More than one-half (54.5%) of alternative investment firm general partners and limited partners confirmed they are using artificial intelligence for predicting market trends and investment results, and most think AI may eventually lead to job cuts in the alternatives industry, according to a survey by fintech firm Dynamo Software that was released on Nov. 6.
Meanwhile, 28.4% are exploring options to incorporate AI into their strategies, while 17.1% prefer relying on traditional methods for such activities.
The survey, "An Inside Look at AI Trends & Future Plans with the Private Investment Community," also found that adoption of AI is in its early stages. According to the survey, 60.2% of GPs and LPs acknowledged their firms are just now beginning their entry into AI; and 12.5% are not using AI at all. Otherwise, 20.5% have seamlessly integrated AI into their core operations, and 6.8% are leveraging AI extensively.
“Both GPs and LPs seem to be proceeding with cautious optimism, if not uncertainty, as they stake out a middle-of-the-road position on AI’s disruptive potential to traditional investment strategies,” the Dynamo report said. “While they acknowledge the potential, hesitancy remains over concerns about data quality and technical expertise. This cautious stance likely means firms will adopt AI incrementally, favoring small-scale projects over sweeping changes.”

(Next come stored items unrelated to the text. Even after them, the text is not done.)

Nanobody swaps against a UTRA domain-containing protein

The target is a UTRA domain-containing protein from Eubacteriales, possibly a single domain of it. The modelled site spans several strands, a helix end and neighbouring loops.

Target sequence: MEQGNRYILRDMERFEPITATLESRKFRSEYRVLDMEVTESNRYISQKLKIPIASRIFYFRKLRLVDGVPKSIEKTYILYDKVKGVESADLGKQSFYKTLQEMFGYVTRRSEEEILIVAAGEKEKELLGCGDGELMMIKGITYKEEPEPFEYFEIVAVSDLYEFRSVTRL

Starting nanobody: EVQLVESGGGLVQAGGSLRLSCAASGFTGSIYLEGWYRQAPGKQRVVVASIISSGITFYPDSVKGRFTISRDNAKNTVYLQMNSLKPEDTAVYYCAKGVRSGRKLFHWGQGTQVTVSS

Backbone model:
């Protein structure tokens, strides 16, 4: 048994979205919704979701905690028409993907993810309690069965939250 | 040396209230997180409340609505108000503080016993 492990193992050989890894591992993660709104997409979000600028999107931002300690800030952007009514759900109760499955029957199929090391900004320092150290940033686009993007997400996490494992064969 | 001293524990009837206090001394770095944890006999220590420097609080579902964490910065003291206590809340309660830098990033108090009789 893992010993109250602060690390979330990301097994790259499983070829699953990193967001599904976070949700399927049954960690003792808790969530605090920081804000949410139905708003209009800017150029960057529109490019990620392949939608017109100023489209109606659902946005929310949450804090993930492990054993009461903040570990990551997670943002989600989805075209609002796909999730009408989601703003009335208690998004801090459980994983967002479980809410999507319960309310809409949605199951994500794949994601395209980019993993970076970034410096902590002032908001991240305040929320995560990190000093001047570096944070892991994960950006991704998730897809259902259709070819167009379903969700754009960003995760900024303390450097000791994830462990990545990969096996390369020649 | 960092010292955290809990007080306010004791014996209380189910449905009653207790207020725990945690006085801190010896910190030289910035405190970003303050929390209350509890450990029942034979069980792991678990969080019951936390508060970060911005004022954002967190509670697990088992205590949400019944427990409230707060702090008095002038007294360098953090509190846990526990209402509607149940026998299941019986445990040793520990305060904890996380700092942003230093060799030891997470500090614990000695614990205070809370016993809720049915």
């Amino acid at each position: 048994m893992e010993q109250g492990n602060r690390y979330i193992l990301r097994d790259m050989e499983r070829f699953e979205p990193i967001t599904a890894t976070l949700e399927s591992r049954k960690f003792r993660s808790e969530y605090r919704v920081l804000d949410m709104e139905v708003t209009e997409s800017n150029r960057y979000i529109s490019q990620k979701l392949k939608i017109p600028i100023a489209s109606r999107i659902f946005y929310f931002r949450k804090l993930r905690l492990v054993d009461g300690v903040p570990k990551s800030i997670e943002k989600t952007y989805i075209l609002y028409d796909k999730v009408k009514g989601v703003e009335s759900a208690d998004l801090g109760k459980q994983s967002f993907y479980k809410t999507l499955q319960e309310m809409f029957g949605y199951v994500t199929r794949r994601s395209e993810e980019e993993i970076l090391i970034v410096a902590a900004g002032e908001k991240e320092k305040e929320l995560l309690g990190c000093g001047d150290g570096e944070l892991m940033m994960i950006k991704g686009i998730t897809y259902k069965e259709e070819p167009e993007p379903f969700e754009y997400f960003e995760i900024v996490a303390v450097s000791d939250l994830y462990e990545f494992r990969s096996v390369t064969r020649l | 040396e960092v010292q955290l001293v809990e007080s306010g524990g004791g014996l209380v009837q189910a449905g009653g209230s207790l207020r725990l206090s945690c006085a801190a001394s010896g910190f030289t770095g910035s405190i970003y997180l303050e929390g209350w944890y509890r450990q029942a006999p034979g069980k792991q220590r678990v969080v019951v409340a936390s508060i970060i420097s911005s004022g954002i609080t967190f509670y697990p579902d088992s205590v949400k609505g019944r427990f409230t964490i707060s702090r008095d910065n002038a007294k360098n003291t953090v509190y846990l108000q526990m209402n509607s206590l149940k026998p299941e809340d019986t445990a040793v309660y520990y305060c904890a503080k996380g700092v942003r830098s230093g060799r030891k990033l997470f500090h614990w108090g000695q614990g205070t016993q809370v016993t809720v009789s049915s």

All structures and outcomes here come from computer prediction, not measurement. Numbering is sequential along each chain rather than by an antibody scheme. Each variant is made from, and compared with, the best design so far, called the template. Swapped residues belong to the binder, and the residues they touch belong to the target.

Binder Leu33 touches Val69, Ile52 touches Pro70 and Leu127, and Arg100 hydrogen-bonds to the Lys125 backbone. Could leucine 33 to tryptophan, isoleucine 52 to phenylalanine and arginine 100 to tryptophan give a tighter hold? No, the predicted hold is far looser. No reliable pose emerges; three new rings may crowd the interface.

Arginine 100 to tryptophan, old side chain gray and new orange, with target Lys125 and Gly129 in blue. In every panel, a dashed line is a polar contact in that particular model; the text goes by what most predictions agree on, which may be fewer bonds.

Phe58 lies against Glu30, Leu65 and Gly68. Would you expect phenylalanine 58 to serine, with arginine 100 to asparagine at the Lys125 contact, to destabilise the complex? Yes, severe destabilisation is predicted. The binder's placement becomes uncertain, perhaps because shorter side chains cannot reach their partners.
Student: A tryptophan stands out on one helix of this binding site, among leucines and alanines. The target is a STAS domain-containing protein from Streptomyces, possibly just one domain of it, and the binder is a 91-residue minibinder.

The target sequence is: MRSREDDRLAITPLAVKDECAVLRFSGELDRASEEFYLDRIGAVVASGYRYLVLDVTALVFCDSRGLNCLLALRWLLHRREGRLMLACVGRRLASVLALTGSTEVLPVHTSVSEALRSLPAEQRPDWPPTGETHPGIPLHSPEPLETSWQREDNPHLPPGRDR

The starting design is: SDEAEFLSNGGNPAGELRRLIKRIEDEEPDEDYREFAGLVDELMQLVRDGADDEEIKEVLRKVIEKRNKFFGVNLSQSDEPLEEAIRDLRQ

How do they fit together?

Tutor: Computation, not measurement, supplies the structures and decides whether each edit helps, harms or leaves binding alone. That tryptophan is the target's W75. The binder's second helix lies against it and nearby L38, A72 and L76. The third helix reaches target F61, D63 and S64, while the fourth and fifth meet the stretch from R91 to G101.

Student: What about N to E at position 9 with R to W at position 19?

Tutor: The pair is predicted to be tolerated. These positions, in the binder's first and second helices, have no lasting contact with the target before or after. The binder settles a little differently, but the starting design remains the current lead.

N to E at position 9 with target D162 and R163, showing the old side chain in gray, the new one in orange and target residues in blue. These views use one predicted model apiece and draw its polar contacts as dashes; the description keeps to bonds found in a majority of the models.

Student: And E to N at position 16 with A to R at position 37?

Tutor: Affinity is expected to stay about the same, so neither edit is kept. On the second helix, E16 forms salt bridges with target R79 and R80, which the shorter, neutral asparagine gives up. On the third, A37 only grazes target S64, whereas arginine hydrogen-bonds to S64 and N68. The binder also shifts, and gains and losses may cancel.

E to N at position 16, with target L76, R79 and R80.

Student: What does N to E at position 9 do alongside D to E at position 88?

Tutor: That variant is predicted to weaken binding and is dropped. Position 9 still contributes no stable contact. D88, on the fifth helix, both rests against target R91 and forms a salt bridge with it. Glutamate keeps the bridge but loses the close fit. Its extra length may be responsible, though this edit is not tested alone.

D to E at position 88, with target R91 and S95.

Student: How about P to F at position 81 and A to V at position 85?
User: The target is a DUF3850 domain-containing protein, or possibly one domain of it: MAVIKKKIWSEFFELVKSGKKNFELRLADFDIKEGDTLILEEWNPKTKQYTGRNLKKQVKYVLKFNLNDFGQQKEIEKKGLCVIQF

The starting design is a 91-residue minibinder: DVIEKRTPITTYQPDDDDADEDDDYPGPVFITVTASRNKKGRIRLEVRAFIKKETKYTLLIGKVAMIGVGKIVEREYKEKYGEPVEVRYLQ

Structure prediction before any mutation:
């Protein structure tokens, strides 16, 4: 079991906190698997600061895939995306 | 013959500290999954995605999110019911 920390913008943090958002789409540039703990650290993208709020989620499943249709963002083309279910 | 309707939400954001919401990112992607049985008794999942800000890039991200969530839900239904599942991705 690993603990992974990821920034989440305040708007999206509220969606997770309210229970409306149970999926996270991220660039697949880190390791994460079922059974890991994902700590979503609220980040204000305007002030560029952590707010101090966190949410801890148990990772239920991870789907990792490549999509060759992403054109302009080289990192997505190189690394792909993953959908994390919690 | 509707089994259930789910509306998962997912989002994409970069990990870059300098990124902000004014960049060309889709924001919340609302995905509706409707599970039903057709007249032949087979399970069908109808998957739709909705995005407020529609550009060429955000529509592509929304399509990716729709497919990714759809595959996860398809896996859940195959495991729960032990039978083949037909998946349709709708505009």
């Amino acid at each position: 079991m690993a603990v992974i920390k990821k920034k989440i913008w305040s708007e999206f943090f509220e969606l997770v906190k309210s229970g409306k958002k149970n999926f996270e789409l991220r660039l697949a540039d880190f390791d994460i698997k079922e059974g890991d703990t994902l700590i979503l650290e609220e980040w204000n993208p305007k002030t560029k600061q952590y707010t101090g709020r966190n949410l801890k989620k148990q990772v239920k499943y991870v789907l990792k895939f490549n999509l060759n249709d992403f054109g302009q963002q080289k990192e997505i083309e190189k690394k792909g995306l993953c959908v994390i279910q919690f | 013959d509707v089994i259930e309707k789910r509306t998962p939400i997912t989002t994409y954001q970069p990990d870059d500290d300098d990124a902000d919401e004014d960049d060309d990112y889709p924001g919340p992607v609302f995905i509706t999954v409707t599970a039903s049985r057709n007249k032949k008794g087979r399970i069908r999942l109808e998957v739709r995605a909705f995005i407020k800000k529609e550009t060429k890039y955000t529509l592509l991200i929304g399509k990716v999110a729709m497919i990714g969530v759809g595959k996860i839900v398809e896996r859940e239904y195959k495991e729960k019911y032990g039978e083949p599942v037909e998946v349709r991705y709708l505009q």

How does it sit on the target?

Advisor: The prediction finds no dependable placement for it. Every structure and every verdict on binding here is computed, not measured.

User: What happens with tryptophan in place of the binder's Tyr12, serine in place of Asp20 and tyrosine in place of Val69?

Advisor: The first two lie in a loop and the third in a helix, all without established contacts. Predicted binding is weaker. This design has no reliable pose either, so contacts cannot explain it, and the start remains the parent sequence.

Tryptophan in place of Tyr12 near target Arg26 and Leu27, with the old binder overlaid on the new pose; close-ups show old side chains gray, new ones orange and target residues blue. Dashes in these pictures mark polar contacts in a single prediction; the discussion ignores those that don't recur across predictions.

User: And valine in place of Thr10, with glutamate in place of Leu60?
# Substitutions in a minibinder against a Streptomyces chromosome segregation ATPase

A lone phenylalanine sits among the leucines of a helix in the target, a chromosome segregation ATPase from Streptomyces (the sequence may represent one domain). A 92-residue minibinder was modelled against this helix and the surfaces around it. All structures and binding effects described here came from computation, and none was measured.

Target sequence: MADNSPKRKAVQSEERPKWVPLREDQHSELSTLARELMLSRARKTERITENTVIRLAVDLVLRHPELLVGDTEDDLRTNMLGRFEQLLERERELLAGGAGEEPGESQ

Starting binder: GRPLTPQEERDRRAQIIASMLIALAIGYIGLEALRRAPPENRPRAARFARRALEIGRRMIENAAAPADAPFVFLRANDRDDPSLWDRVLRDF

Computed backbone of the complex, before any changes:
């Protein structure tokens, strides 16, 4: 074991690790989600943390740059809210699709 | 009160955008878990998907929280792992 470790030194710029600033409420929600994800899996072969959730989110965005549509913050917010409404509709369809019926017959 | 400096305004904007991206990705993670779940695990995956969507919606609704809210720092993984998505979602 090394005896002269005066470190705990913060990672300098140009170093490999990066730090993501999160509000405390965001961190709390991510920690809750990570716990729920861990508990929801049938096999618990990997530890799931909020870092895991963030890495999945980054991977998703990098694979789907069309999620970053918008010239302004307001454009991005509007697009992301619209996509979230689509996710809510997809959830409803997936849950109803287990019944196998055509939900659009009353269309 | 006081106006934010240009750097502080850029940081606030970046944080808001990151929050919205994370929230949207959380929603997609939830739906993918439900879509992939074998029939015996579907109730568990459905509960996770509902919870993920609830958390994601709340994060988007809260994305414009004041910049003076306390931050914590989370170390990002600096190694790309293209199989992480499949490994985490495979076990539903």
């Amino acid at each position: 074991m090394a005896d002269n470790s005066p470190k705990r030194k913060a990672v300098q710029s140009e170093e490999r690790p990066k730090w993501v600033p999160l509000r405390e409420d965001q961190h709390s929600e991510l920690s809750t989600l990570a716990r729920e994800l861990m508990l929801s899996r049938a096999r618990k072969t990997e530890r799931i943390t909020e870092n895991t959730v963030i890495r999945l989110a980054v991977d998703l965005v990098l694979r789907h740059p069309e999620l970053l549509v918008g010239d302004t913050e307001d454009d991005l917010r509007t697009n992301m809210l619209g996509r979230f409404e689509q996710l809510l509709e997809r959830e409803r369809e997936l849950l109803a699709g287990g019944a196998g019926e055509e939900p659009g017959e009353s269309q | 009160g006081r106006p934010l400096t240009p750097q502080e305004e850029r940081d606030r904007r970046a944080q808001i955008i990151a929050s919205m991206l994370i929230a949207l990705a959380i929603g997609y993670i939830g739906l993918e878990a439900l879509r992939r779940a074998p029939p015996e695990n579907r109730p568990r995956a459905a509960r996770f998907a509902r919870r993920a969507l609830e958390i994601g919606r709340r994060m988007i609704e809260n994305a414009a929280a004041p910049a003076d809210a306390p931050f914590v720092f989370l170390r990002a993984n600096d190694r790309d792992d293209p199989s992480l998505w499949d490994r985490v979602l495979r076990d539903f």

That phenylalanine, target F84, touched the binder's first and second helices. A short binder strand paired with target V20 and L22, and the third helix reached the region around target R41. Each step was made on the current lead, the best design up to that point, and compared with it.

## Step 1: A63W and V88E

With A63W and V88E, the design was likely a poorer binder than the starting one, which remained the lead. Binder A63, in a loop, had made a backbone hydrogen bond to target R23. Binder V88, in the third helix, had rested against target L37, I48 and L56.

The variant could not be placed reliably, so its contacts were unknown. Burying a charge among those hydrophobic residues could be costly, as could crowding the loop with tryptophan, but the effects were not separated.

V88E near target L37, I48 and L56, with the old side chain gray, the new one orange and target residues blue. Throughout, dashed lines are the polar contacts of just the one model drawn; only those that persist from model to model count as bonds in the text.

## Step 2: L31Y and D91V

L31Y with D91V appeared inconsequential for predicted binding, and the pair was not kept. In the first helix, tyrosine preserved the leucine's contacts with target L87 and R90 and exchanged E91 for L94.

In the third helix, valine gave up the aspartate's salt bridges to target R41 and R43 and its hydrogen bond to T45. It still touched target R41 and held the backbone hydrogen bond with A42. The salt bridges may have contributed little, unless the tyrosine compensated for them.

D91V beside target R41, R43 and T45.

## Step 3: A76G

Most respondents also think AI may eventually lead to job displacements in the alternative investment industry over the next five years. Some 36.4% think job losses will be “somewhat likely;” 23.9% think it will be “likely,” 22.7% said “very likely”; and 6.8% said “highly likely.” Only 10.2% view such job displacements as “unlikely.”
The greatest challenges GPs face in adopting AI are issues with data quality and availability, which was cited by 58.1% of respondents; followed by the need for technical expertise and systems integration (45.2%); and cost concerns (38.7%).
In addition, 74.5% of LPs expect to increase their AI allocations in the coming year, while 25.5% do not. Of this group of LPs, 52.6% foresee a “moderate” increase, 36.8% anticipate a “significant” rise, and the remainder predict a “slight” uptick in AI investment.
Moreover, almost one-half (47.1%) of respondents reported performance improvements due to AI adoption, while 29.9% saw no change. (The question was not applicable to the remaining respondents as they had not adopted AI yet).
“With nearly half of investors reporting that AI has improved their portfolio performance, it’s clear that artificial intelligence is emerging as an undeniably powerful tool in transforming the investment landscape," said Hank Boughner, CEO of Dynamo, in a release issued with the report. "Though we’re only just beginning to scratch the surface of how these changes will unfold in the industry, there seems to be an openness by many to use AI to optimize their investment strategies.”
The survey gathered input from nearly 100 global LPs and GPs and was conducted in August and September. About 36% of responding firms had more than $10 billion in assets under management, 28% had less than $1 billion and the remainder had between $1 billion and $10 billion. The majority (61%) of the respondents were located in the U.S. and Canada, followed by Europe (23%), Middle East (6%), Asia (4%), with the remaining split between Central/South America and Australia/New Zealand.